03 Oct Call of the Creek
Color-blind photographer sees gift
James E. Anderson retired from a 35-year career working in information technology at Herff Jones in 2012. That’s when he discovered the creek and rediscovered his artistic eye.
Anderson had lived by Buffalo Creek for 34 years, but says he never saw it until God tapped him on the shoulder and told him to trim back the brush in his yard. Four and a half hours later, he got his first glimpse of the creek that became his photographic muse.
Anderson is a father, husband, businessman and now a passionate artist who captures God’s beauty through his camera lens. His abstract photographs of nature were showcased in Nickel Plate Arts’ Stephenson House in September 2015.
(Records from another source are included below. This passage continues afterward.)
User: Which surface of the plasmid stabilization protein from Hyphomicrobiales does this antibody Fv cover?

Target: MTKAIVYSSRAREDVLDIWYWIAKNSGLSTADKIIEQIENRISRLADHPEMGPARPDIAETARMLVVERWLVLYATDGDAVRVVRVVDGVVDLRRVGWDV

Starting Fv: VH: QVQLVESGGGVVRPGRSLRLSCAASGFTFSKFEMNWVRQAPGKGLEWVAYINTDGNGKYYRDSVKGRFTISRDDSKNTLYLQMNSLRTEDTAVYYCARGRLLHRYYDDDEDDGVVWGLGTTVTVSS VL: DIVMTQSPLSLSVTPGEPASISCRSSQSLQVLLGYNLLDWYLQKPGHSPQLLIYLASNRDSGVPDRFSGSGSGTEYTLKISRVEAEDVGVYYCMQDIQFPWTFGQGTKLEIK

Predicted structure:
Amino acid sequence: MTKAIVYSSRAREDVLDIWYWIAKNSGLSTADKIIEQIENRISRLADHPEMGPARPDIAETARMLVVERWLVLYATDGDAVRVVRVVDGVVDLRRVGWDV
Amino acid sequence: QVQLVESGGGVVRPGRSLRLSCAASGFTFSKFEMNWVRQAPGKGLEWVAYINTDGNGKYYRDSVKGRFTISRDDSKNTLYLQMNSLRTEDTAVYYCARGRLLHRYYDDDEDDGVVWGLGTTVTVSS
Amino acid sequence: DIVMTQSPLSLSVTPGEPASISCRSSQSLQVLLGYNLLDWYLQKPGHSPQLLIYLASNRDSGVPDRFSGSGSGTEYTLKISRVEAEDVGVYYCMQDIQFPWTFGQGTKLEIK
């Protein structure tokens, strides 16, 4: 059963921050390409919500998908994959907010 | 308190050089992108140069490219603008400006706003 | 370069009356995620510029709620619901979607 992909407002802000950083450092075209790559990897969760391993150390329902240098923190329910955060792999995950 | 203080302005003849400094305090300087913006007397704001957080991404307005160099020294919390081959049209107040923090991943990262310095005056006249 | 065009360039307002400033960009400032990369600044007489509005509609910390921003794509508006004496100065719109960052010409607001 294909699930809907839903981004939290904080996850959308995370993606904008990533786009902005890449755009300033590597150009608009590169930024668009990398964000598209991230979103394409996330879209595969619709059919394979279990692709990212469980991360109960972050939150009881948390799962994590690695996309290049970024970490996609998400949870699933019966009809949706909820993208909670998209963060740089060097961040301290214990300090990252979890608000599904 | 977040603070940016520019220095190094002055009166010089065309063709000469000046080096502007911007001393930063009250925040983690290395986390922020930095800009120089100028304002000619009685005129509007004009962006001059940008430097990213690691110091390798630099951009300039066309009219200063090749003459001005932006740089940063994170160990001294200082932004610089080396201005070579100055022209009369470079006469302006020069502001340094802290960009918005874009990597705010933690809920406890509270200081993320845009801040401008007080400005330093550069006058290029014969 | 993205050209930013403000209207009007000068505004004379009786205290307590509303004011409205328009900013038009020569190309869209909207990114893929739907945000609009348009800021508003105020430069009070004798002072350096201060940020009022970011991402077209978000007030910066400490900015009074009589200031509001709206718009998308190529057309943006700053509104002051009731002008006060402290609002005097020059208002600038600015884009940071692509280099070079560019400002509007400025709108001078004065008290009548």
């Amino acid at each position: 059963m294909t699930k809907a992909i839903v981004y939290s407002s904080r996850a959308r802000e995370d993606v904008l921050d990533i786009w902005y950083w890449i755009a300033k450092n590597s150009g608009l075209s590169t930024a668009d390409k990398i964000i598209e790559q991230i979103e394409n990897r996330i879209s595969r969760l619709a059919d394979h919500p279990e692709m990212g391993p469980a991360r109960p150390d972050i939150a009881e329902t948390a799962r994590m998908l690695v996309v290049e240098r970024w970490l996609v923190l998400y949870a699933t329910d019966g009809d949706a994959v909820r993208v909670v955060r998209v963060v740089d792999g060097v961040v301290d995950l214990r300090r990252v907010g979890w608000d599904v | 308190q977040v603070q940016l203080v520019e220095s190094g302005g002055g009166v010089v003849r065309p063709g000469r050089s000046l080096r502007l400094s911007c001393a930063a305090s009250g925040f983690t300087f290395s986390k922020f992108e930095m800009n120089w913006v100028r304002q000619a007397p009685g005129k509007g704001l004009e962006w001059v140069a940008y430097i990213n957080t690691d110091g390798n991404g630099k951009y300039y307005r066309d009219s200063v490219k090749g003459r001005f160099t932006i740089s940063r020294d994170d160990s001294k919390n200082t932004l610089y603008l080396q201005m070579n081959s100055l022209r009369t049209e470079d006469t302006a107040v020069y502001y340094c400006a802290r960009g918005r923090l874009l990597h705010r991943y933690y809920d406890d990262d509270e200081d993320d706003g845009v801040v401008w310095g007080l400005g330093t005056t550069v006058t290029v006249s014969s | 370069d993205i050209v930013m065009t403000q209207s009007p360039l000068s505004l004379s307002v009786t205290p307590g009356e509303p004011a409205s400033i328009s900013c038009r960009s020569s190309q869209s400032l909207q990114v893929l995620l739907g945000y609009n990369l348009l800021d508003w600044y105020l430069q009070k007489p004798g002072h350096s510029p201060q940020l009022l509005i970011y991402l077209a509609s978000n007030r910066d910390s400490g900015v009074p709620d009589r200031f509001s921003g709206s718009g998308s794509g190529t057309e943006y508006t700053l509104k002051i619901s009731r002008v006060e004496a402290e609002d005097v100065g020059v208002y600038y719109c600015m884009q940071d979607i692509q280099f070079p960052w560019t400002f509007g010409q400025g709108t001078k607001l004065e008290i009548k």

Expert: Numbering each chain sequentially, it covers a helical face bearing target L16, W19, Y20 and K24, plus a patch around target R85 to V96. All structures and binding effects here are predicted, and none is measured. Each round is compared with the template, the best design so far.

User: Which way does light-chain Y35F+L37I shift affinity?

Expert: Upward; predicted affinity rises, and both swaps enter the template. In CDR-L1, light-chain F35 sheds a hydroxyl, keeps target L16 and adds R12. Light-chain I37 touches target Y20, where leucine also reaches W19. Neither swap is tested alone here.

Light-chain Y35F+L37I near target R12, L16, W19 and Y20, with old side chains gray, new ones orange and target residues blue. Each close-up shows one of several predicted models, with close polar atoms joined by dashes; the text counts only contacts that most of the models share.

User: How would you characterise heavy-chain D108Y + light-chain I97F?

Growing up, Anderson had an affinity for photography and enjoyed sculpture and painting with acrylics and watercolor. In high school, he earned a prestigious L.S. Ayres Gold Key Award for a watercolor cityscape. He never understood what was so special about that award-winning watercolor until nearly 50 years later when he saw the Matisse exhibit at the Indianapolis Museum of Art. His cityscape was very Matisse-like.
While a student at Ball State University, Anderson discovered he was redgreen- brown shade colorblind. Although he could see those colors, he had trouble distinguishing between them in certain lighting situations.
When Anderson first began photographing Buffalo Creek, he relied on his wife, Linda, to confirm the colors for him. Now he confidently captures the nuances of Mother Nature with a Sony DSC-HX400V camera with a Zeiss Vario-Sonnar T* optics lens and has 4,200 photos in his portfolio.
You can see Anderson’s work in the Indiana Photographic Society exhibition at Holliday Park, Indianapolis, in November, and at his booth at the Garfield Park Autumn Art Show, Indianapolis, the weekend before Thanksgiving.